Brandeis is one of seven other private universities in Massachusetts that signed an amici curiae (friend of the court) brief on Feb. 3 in opposition to President Donald Trump’s Jan. 27 executive order.
The other signatories include Boston College, Boston University, Harvard University, the Massachusetts Institute of Technology, Northeastern University, Tufts University and Worcester Polytechnic Institute. The brief was filed by the Massachusetts District Court.
The main concerns of the universities (“amici”) who submitted the brief revolve around the idea that the universities will not be able to continue to function properly, nor will they be as successful, with the executive order in place.
“Amici submit this brief to express their concern that the January 27, 2017 Executive Order (‘EO’), entitled ‘Protecting the Nation from Foreign Terrorist Entry into the United States,’ undermines the values and contributions of open academic exchange and collaboration,” the universities stated in the brief.

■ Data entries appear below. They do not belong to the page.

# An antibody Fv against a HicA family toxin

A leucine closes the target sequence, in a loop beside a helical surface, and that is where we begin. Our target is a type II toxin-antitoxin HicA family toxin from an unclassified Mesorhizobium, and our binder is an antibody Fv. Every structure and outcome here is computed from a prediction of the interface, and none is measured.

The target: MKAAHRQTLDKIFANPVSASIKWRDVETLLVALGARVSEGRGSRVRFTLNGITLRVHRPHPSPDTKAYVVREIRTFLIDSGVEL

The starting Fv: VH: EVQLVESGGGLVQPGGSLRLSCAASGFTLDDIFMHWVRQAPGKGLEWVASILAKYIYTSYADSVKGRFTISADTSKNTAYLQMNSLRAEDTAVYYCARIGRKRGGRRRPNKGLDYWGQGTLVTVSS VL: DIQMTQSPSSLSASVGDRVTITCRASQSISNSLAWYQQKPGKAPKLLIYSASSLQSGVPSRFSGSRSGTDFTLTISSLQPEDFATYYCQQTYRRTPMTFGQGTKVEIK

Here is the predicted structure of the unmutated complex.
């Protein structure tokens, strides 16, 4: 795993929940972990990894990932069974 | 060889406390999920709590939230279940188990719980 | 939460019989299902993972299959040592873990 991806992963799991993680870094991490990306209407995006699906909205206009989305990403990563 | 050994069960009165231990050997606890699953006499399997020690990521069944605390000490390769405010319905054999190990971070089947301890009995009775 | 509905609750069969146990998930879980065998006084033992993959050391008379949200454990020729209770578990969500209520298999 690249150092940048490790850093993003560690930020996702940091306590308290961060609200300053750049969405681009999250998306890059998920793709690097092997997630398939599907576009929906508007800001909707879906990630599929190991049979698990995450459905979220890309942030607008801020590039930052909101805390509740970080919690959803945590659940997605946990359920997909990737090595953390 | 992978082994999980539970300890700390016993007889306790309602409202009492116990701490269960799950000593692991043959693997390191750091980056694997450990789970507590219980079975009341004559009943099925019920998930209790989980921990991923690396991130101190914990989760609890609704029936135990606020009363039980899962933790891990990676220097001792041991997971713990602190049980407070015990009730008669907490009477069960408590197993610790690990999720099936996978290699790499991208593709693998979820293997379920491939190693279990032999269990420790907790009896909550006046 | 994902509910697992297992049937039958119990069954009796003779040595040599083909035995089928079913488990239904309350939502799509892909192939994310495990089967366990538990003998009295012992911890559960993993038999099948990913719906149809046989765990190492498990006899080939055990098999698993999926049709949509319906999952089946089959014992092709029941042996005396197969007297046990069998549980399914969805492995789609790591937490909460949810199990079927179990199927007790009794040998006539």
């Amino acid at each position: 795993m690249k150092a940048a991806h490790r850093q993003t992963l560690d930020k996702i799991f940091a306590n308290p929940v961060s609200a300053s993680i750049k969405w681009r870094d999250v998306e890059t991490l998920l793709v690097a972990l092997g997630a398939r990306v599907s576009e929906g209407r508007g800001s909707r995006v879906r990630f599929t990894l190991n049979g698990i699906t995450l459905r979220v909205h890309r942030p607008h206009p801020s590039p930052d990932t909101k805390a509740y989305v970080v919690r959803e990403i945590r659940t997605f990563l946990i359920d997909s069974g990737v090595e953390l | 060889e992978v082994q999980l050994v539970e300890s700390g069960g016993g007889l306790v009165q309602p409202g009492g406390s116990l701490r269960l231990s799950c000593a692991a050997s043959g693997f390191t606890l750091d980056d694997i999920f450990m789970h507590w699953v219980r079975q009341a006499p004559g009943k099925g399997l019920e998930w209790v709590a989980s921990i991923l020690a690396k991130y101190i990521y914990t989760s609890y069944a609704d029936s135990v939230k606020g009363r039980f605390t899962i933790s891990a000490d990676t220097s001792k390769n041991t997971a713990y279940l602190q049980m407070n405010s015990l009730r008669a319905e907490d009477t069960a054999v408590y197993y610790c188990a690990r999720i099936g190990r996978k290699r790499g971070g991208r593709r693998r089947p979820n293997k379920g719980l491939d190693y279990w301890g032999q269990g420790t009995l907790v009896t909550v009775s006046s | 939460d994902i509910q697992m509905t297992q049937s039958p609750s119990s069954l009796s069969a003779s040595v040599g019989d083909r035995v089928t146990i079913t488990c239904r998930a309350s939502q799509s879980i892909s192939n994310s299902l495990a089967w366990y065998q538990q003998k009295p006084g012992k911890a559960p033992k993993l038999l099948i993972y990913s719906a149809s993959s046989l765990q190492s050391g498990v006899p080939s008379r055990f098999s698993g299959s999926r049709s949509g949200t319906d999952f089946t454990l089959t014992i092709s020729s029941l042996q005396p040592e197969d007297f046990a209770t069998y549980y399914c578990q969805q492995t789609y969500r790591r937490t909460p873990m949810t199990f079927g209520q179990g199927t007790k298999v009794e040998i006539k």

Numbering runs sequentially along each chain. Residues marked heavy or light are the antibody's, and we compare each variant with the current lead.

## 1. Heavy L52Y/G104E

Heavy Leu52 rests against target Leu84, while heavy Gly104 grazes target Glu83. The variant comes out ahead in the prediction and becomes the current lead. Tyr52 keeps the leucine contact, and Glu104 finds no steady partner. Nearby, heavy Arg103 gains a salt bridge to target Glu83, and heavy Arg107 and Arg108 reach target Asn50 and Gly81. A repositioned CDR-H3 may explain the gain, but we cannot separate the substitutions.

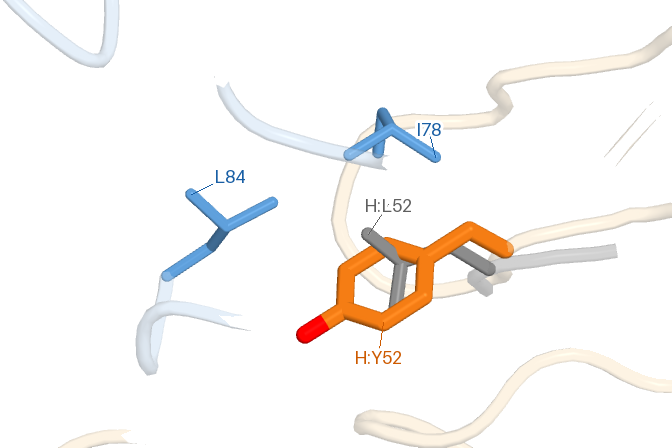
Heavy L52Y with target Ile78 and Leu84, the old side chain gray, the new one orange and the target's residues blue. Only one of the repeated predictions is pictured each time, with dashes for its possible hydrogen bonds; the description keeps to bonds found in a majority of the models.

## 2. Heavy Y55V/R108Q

The universities acknowledged that the need for security in America is valid but also expressed concern that the extent to which the order tries to use security as an excuse to prevent people from coming into the country will adversely affect learning. “It is essential that our commitments to national security not unduly stifle the free flow of ideas and people that are critical to progress in a democratic society,” the brief stated.
Brandeis “counts 12 students and 10 scholars” who have non-immigrant visas from the countries specified (Iraq, Syria, Iran, Libya, Somalia, Sudan and Yemen) in the executive order. The schools state in the brief that because of the suspension of both immigrants and nonimmigrants from the listed seven countries from entering the U.S. for at least 90 days, the “open academic exchange that is so vital to modern higher education and our national interests” has been jeopardized.
The brief also noted that both students and faculty members at the institutions have already been affected by the executive order. “Amici institutions have seen their students stranded abroad and their faculty members prevented from traveling to and from foreign countries,” the brief said.
This is especially concerning because the brief pointed out that just at Northeastern, “more than 11,000 international students and scholars from 140 different countries connect … and its faculty members collaborate with colleagues all over the world to combat global challenges in health, security and sustainability.”
Without students and faculty from other countries, the institutions of higher education are concerned about America’s ability to progress and continue to contribute to the advancement of the country and the world.
“That effort depends on maintaining a consistent pipeline of the most talented students and scholars from around the world,” the brief said. “And after receiving first-class educations in the United States, the benefits flow in the opposite direction, as those students and scholars take back to their countries the lessons and values they learned here.”
The schools also cited the fact that the executive order has not only already affected students and faculty negatively but will continue to affect the country negatively as well. Once the executive order was signed, over 3,000 international scholars signed a petition boycotting international conferences held in the United States, the brief said.
Other academic institutions across the country have also joined in expressing discontent with the executive order. “Amici are not alone in expressing these concerns—universities and academic organizations across the United States have voiced similar views,” the brief said.
It is not just academic organizations that have similar views either; employees at many technology organizations, like Google, have openly opposed and protested the executive order.
Almost 130 tech companies—among them Google, Apple, Facebook and Microsoft—submitted an amici curiae brief on Sunday, Feb. 5 according to a New York Times article. The brief was filed in the United States Court of Appeals for the Ninth Circuit and “said Mr. Trump’s order ‘violates the immigration laws and the Constitution,’” The New York Times article said.
In addition to the amici curiae brief, Brandeis President Ron Liebowitz, along with 47 other college and university presidents, signed an open letter to Trump on Feb. 2 expressing discontent with the executive order.
“If left in place, the order threatens both American higher education and the defining principles of our country,” the letter said. “This executive order is dimming the lamp of liberty and staining the country’s reputation. We respectfully urge you to rectify the damage done by this order.”